By Emily Steele and Duane Friend University of Illinois Extension Services

Every community has a different siren use practice
, but in Illinois s
irens may sound for
weather alerts such as a tornado, hail, and extreme winds.
(Photo courtesy of NOA

Weather can change from blue skies to ominous clouds in an instant in Illinois. When the wail of an alert siren is heard, it’s a warning sign that should not be ignored.

Illinois Severe Weather Preparedness Week is Feb. 28 to March 4. This may seem early, but it is a chance for communities to prepare before any spring severe weather events. As part of that preparation, many communities will test their Public Alert System.

Duane Friend, University of Illinois Extension Energy and Environmental Stewardship educator, says the siren alert systems were originally designed for civil defense purposes and are now also commonly used by local authorities to notify anyone outdoors about severe weather.

Every community has a different siren use practice. In Illinois, sirens may sound for weather alerts such as a tornado, hail, and extreme winds.

“This means the storms are close and may affect those who can hear the alert,” Friend says. “It’s important to realize that sirens are only meant to provide a warning to individuals that are outdoors.
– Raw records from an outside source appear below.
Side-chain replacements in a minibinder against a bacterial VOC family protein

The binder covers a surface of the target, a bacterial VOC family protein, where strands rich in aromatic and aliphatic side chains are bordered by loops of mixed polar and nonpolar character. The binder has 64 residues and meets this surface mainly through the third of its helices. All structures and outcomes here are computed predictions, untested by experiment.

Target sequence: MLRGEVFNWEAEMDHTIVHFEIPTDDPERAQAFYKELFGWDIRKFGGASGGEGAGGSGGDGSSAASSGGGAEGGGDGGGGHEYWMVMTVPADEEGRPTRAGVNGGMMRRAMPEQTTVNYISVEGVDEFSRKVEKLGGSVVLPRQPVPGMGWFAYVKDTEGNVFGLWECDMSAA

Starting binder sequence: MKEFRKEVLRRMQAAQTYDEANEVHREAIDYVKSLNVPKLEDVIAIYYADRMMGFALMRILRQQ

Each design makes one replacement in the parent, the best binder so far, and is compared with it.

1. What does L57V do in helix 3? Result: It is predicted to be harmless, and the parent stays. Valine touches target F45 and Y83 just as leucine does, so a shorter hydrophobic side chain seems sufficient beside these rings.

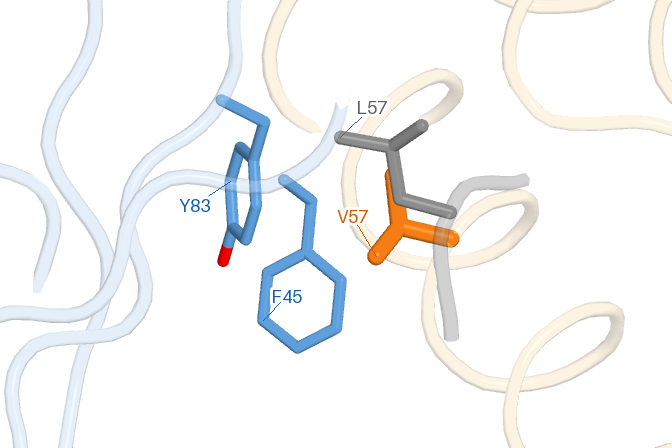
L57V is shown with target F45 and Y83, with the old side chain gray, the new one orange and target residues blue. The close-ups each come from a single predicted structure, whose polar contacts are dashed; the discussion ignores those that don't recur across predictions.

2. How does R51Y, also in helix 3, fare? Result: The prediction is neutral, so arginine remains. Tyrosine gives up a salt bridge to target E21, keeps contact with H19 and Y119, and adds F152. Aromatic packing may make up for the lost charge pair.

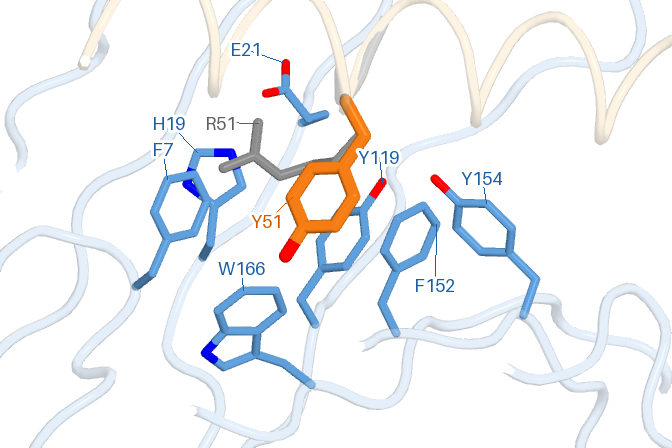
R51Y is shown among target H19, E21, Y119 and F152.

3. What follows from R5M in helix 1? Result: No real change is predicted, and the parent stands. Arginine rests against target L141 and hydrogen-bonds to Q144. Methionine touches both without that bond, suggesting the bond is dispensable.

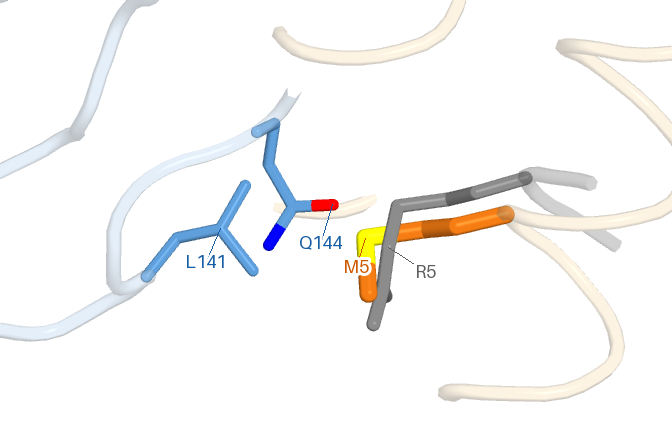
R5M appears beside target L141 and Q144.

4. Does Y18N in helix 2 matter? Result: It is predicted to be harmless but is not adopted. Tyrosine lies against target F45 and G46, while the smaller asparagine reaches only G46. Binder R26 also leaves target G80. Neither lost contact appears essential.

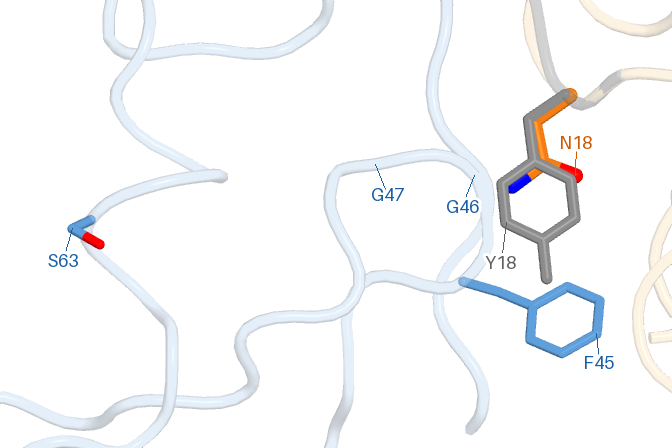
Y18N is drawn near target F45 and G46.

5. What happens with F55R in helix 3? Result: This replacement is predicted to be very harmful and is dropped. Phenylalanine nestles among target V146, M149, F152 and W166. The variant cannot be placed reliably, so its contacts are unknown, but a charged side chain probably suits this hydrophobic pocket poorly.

They are not meant to be heard well indoors.”

When an alert goes off, head to a safe location such as a sturdy building or a vehicle if a building is not nearby. The siren is also a cue to turn on a radio or television for emergency updates.

A weather alert is a steady siren signal for three to five minutes. A civil defense alert will be more of a warbling up and down sound, much like an air raid siren.

In most communities, weather alerts are regulated and activated by local authorities such as police and fire departments or local emergency management personnel. They also test systems monthly. In Illinois, sirens are tested on the first Tuesday at 10 a.m.

“New technology options give these agencies greater flexibility to operate and test their sirens from a safe remote or centralized location such as an emergency operations center,” Friend says.

To stay safe during severe weather, be prepared and informed. The National Weather Service recommends knowing how local warning systems work, investing in a NOAA weather radio, and acting when severe weather strikes.